Сегодня 31 июля. Сегодня мой седьмой День Рождения. Что полагается чувствовать в этот день? Радость, счастье, предвкушение подарков? Желание быть в центре всеобщего внимания? Мечтать о поздравлениях, объятиях, поцелуях?..
Наверное, нормальные дети, которые радуются своим дням рождения, именно это и чувствуют.
Но я не радуюсь. И я ненормальный. И желания у меня тоже – ненормальные. Ведь нормальные дети жаждут внимания и одобрения, – а мне бы забиться в пыльном чуланчике под лестницей и забыться, и чтобы про меня все тоже забыли. Нормальные хотят стать особенными, – а я больше всего на свете хотел бы стать нормальным.
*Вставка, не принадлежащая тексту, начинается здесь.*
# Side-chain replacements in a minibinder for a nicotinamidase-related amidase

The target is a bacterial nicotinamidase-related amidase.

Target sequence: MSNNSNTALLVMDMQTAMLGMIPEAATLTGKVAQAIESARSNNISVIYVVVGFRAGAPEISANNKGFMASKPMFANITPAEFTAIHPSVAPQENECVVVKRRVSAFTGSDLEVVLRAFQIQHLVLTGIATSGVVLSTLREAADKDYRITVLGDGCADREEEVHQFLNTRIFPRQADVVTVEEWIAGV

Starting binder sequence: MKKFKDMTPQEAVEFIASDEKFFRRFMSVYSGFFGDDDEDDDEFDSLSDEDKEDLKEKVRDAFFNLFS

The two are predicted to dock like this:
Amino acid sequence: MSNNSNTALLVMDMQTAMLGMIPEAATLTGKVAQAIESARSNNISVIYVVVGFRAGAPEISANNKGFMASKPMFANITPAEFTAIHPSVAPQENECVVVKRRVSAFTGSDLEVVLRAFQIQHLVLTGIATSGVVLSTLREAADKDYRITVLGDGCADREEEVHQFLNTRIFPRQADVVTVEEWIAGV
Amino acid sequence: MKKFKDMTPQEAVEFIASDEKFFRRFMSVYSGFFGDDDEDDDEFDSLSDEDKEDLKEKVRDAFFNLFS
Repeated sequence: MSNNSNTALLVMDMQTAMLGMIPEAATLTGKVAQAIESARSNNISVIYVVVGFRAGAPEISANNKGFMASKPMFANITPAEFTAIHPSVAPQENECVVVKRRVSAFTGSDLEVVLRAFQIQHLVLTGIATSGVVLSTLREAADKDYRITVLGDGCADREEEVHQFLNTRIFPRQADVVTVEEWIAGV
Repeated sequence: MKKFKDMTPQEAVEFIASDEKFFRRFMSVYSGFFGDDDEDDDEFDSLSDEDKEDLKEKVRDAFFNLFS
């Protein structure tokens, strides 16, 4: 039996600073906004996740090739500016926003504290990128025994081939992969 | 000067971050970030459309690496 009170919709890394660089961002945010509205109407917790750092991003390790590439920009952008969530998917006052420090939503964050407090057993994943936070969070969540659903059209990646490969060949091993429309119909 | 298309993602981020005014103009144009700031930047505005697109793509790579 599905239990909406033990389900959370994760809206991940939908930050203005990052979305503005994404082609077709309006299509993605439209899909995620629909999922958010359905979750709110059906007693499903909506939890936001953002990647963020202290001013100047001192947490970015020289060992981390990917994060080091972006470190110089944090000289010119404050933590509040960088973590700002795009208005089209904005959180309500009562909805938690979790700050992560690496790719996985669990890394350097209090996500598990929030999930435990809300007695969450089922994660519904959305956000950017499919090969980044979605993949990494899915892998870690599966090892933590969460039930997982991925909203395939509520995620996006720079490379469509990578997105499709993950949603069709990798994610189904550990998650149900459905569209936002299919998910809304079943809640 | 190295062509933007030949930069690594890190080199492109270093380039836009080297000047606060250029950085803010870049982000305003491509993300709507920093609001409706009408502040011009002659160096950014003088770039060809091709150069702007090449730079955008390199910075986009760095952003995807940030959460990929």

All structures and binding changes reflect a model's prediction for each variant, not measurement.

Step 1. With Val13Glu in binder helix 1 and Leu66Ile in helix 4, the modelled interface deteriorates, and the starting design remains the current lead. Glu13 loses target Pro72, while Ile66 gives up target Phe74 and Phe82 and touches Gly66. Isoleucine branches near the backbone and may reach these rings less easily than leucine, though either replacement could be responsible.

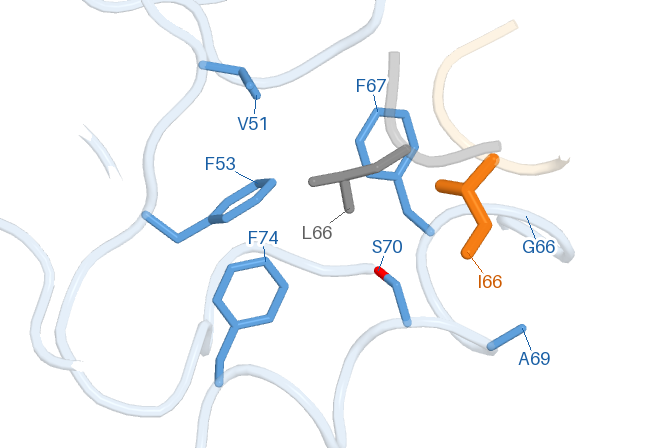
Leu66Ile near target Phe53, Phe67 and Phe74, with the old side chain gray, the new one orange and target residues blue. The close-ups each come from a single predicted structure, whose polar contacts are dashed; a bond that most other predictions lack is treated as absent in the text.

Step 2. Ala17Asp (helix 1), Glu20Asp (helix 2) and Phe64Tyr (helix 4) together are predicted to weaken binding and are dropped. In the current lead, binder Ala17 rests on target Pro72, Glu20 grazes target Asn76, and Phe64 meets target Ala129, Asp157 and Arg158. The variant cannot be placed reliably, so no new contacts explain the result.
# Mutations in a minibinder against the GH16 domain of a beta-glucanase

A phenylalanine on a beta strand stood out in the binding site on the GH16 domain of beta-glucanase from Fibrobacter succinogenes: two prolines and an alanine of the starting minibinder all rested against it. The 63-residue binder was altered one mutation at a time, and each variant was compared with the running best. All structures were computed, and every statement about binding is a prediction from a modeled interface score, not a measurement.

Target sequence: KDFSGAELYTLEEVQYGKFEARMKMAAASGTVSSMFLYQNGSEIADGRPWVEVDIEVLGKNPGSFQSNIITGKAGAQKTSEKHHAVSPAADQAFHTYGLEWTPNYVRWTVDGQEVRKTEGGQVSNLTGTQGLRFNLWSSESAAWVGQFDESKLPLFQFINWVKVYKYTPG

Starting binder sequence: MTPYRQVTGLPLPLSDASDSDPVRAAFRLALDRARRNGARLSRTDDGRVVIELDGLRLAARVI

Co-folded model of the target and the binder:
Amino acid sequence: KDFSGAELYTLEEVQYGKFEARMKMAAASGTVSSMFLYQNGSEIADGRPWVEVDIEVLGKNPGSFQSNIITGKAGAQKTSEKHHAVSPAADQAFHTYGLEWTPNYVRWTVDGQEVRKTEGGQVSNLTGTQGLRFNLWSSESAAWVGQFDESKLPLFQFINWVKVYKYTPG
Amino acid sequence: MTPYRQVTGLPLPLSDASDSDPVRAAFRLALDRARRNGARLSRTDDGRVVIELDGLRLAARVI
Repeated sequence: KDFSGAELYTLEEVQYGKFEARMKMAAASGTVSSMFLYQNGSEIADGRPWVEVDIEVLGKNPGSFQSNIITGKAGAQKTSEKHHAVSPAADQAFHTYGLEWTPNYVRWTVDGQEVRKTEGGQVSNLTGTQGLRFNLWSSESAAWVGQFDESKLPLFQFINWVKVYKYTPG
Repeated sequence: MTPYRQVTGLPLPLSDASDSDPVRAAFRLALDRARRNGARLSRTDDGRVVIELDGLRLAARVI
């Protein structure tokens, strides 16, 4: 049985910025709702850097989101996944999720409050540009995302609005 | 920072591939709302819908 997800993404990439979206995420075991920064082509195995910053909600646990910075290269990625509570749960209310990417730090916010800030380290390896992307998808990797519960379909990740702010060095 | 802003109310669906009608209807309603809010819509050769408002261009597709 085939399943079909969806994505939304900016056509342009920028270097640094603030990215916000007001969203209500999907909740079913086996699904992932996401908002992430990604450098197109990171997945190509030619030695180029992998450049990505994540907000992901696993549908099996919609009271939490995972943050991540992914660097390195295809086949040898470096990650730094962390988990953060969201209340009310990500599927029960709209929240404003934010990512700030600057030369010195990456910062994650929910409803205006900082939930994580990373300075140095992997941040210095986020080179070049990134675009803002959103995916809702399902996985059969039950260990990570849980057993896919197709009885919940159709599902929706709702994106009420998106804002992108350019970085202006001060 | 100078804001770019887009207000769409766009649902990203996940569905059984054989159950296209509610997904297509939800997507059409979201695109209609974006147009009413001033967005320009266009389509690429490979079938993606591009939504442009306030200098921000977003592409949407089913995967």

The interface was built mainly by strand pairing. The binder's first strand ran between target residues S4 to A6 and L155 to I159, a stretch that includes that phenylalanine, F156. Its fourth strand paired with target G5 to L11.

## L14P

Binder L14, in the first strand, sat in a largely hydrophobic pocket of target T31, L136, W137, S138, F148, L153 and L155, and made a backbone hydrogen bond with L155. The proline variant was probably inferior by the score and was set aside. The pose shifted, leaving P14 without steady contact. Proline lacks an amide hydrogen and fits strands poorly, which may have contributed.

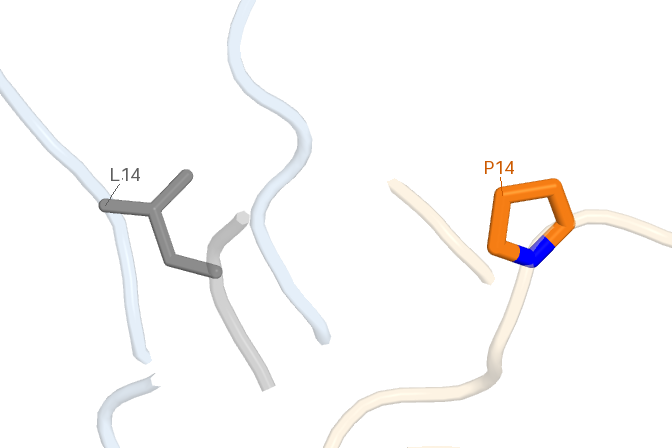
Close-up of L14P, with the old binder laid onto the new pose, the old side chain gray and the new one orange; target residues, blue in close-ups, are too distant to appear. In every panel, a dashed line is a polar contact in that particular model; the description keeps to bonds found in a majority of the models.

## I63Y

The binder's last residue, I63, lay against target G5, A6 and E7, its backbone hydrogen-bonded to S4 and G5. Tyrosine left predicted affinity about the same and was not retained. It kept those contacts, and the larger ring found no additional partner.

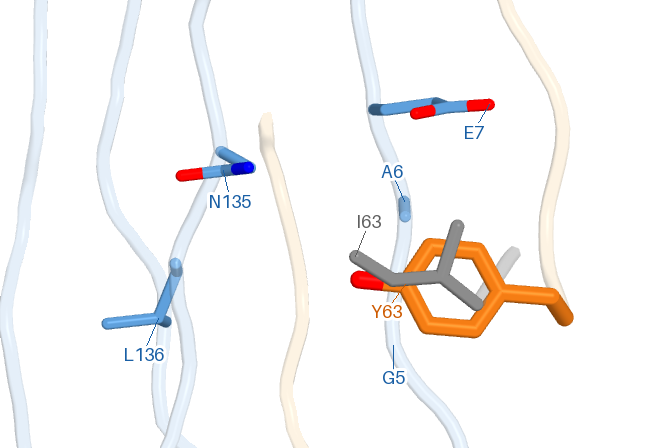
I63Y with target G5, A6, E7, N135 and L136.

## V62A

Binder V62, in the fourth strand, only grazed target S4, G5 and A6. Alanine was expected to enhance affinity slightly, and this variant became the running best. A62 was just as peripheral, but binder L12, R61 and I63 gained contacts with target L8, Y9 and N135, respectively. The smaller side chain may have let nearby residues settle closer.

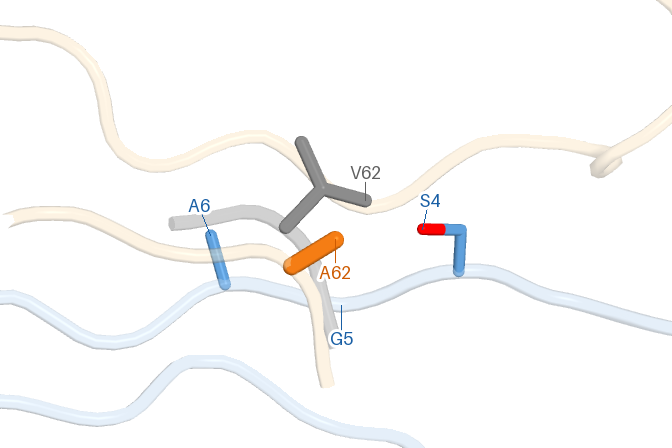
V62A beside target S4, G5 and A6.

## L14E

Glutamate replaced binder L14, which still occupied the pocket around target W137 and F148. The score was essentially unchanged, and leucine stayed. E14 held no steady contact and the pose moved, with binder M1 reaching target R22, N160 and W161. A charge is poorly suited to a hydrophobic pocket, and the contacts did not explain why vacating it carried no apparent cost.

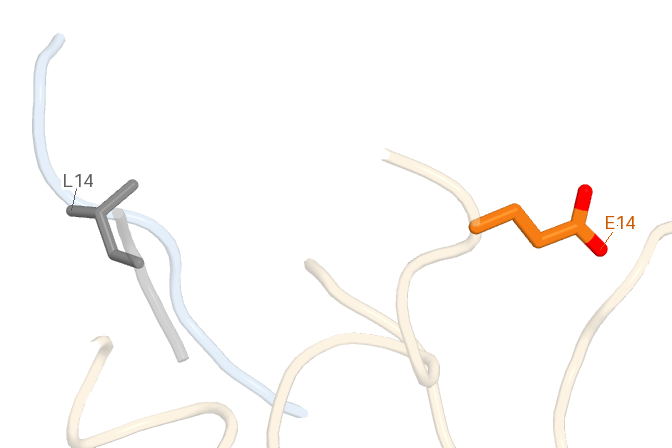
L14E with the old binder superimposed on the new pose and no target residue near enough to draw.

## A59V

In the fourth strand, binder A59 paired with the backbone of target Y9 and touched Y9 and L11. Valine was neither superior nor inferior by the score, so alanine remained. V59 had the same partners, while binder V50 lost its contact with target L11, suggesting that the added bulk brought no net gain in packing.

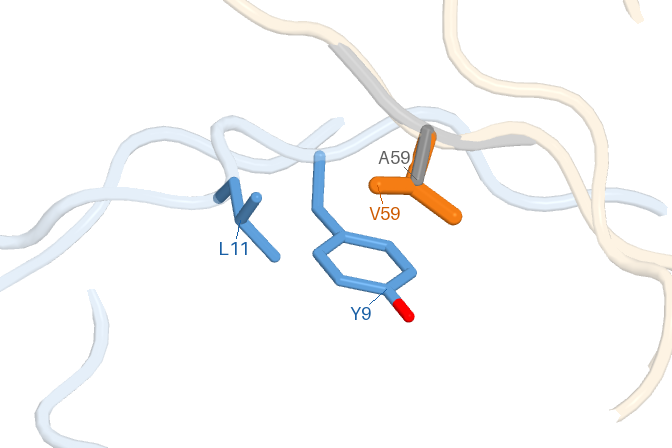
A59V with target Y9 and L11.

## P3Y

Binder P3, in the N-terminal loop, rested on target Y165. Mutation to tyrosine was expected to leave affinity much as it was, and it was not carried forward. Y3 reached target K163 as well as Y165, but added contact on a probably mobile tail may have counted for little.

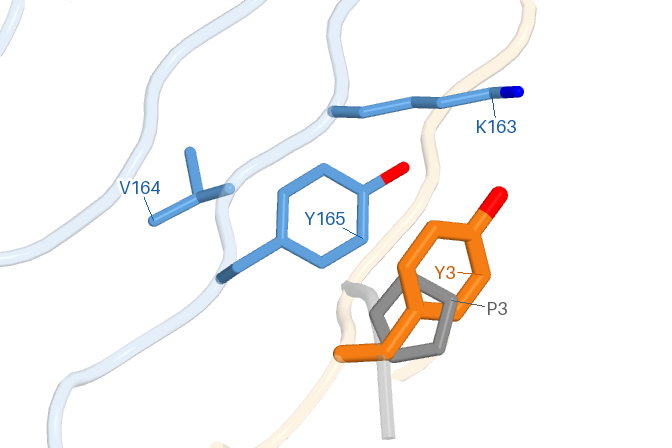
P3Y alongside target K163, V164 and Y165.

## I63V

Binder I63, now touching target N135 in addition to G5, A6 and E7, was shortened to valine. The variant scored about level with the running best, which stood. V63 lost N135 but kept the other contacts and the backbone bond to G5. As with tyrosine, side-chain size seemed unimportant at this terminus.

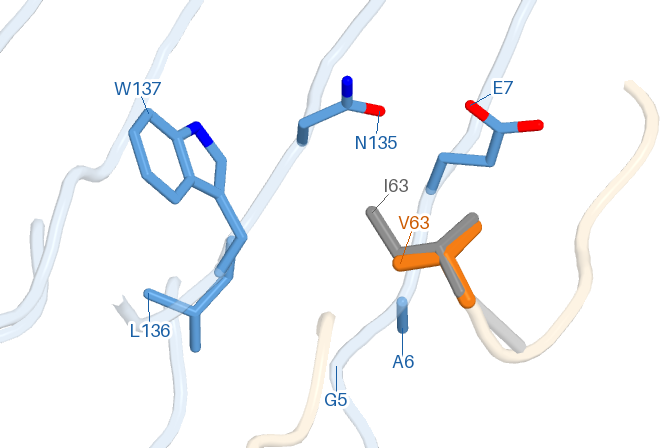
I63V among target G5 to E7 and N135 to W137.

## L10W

Чтобы не взрывалось ничего вокруг меня, чтобы не взрывалась моя голова от криков и извечной ругани, чтобы не хмурилась недовольно тётя, и не багровел от ярости дядя.
В чулане темно.
В чулане уютно.
В чулане почти спокойно.
Но только ни один чулан мира не в силах спасти меня от… меня.
Я чувствую страх: боится тётя, боится дядя, боится Дадли, да и я сам – боюсь. Весь дом пропитался этой липкой боязнью, каждое моё неверное движение сопровождается опасливыми взглядами, каждое слово – осуждением и укором.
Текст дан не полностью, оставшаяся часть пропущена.